A line below contains "All structures and binding", and a later one contains "These mutations are". Repeat both, with every line between them, exactly.

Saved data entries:
[Start of section]

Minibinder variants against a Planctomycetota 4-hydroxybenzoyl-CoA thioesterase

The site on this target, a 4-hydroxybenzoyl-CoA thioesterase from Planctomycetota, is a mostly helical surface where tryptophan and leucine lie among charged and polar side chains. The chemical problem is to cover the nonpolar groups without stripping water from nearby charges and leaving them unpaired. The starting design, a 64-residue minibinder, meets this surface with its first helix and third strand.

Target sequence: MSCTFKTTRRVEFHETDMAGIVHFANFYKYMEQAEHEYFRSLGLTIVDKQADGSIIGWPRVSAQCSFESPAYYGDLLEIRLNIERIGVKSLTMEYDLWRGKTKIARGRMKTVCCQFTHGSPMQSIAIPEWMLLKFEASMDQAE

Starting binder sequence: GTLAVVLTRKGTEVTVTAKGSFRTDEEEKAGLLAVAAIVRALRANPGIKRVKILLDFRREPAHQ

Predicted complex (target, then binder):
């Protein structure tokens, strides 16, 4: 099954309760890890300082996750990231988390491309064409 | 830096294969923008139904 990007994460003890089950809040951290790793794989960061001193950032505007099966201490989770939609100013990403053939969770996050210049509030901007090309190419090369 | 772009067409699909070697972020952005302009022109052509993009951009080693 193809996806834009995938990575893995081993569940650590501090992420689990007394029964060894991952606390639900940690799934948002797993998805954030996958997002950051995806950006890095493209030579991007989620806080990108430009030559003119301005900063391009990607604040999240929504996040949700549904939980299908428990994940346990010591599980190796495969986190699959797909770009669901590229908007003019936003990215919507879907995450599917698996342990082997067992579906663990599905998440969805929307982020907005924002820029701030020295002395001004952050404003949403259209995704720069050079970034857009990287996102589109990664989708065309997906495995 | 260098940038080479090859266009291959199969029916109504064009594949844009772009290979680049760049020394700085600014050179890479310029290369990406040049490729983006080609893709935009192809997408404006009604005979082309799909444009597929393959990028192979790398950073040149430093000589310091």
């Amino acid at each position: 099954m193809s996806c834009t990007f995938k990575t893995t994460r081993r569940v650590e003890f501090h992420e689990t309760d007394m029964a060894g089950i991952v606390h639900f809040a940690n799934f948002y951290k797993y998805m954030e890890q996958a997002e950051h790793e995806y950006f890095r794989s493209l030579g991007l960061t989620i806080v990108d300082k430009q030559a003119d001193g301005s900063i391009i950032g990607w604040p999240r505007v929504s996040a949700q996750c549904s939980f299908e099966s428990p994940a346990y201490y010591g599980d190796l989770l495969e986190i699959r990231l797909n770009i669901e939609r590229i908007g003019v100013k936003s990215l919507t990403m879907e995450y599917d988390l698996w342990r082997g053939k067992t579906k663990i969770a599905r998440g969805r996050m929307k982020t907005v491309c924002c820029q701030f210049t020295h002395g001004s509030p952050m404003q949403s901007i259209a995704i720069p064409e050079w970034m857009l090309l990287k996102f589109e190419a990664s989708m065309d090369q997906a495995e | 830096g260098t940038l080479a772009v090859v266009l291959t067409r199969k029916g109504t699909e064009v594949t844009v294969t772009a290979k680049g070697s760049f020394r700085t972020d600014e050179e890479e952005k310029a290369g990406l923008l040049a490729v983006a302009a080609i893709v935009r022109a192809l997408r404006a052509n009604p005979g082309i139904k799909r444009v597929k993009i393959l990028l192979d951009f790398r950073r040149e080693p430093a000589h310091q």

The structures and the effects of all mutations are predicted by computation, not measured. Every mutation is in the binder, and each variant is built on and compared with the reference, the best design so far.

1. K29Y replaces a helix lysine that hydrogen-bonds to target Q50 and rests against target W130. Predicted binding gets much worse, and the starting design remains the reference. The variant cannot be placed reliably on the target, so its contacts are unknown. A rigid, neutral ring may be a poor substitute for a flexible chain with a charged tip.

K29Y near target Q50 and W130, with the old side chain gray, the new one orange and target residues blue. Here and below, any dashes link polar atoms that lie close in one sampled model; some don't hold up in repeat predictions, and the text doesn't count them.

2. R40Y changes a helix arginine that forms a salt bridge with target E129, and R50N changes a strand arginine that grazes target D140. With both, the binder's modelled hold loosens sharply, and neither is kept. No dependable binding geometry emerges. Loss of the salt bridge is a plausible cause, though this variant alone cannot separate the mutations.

[End of section]
[Start of section]

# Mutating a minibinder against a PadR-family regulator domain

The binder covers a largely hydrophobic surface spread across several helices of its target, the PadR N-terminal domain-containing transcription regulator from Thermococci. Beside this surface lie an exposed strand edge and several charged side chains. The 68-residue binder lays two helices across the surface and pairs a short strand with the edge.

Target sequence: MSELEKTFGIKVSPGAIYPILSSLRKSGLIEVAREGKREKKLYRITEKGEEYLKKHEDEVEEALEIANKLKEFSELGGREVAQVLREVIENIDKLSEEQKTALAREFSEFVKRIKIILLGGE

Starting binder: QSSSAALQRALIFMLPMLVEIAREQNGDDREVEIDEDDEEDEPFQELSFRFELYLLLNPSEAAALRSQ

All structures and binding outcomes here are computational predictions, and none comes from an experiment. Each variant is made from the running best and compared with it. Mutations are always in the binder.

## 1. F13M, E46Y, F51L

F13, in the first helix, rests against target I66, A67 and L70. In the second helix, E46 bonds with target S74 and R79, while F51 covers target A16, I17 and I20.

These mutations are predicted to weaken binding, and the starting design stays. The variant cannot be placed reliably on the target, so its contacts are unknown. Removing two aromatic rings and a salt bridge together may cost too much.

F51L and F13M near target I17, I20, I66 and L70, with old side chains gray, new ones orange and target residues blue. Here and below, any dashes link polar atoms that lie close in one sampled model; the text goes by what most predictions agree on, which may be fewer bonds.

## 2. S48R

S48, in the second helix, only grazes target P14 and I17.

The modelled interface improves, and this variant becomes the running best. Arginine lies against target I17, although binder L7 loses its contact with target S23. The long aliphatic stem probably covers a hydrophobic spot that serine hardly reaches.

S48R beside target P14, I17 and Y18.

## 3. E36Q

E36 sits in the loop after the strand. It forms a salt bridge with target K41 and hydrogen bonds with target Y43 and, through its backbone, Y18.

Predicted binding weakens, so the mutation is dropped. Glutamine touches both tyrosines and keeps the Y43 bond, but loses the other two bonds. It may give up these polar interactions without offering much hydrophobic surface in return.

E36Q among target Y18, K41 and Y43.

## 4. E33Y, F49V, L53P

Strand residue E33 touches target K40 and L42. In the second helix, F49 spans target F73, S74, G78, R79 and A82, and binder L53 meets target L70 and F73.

[End of section]
[Start of section]

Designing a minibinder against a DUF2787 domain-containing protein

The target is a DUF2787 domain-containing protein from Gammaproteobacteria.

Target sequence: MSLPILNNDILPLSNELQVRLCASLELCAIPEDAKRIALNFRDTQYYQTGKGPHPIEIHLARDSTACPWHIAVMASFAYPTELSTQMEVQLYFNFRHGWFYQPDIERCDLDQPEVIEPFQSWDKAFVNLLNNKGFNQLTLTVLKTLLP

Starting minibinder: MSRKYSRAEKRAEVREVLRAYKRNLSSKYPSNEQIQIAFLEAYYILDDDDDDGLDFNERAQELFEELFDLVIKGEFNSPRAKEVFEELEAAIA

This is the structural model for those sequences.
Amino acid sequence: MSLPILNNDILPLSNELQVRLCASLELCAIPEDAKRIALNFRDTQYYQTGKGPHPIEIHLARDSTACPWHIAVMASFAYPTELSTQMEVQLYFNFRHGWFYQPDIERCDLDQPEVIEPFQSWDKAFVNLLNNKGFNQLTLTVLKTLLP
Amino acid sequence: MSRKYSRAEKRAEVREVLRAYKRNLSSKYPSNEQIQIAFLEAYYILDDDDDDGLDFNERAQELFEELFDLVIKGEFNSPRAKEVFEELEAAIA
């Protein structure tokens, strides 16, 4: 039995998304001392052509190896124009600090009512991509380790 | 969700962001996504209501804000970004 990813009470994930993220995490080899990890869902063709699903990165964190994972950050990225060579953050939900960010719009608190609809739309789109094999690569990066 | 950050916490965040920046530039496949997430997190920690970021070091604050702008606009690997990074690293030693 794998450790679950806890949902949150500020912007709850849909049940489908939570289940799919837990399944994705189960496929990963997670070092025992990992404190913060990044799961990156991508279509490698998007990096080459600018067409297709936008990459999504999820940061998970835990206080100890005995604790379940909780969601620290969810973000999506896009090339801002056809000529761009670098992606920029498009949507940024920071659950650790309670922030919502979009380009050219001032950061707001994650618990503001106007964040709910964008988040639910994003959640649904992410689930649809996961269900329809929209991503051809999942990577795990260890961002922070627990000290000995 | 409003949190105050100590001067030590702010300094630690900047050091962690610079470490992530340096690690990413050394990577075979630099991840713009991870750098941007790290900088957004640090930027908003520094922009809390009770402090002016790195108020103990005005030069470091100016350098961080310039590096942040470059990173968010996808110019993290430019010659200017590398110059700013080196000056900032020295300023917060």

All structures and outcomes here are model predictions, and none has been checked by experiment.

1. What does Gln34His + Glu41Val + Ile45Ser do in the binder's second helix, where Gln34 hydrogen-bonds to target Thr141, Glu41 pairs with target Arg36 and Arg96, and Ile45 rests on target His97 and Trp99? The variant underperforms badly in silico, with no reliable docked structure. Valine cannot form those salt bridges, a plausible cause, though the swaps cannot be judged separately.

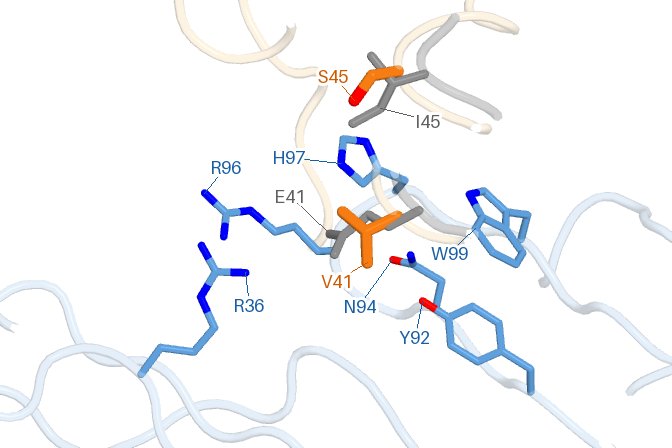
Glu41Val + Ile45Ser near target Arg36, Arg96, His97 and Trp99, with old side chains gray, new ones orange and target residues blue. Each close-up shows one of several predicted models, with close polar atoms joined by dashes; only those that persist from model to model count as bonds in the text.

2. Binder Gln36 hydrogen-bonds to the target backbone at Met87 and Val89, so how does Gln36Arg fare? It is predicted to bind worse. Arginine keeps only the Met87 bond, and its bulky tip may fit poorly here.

[End of section]

*Written answer*
All structures and binding outcomes here are computational predictions, and none comes from an experiment. Each variant is made from the running best and compared with it. Mutations are always in the binder.

## 1. F13M, E46Y, F51L

F13, in the first helix, rests against target I66, A67 and L70. In the second helix, E46 bonds with target S74 and R79, while F51 covers target A16, I17 and I20.

These mutations are predicted to weaken binding, and the starting design stays. The variant cannot be placed reliably on the target, so its contacts are unknown. Removing two aromatic rings and a salt bridge together may cost too much.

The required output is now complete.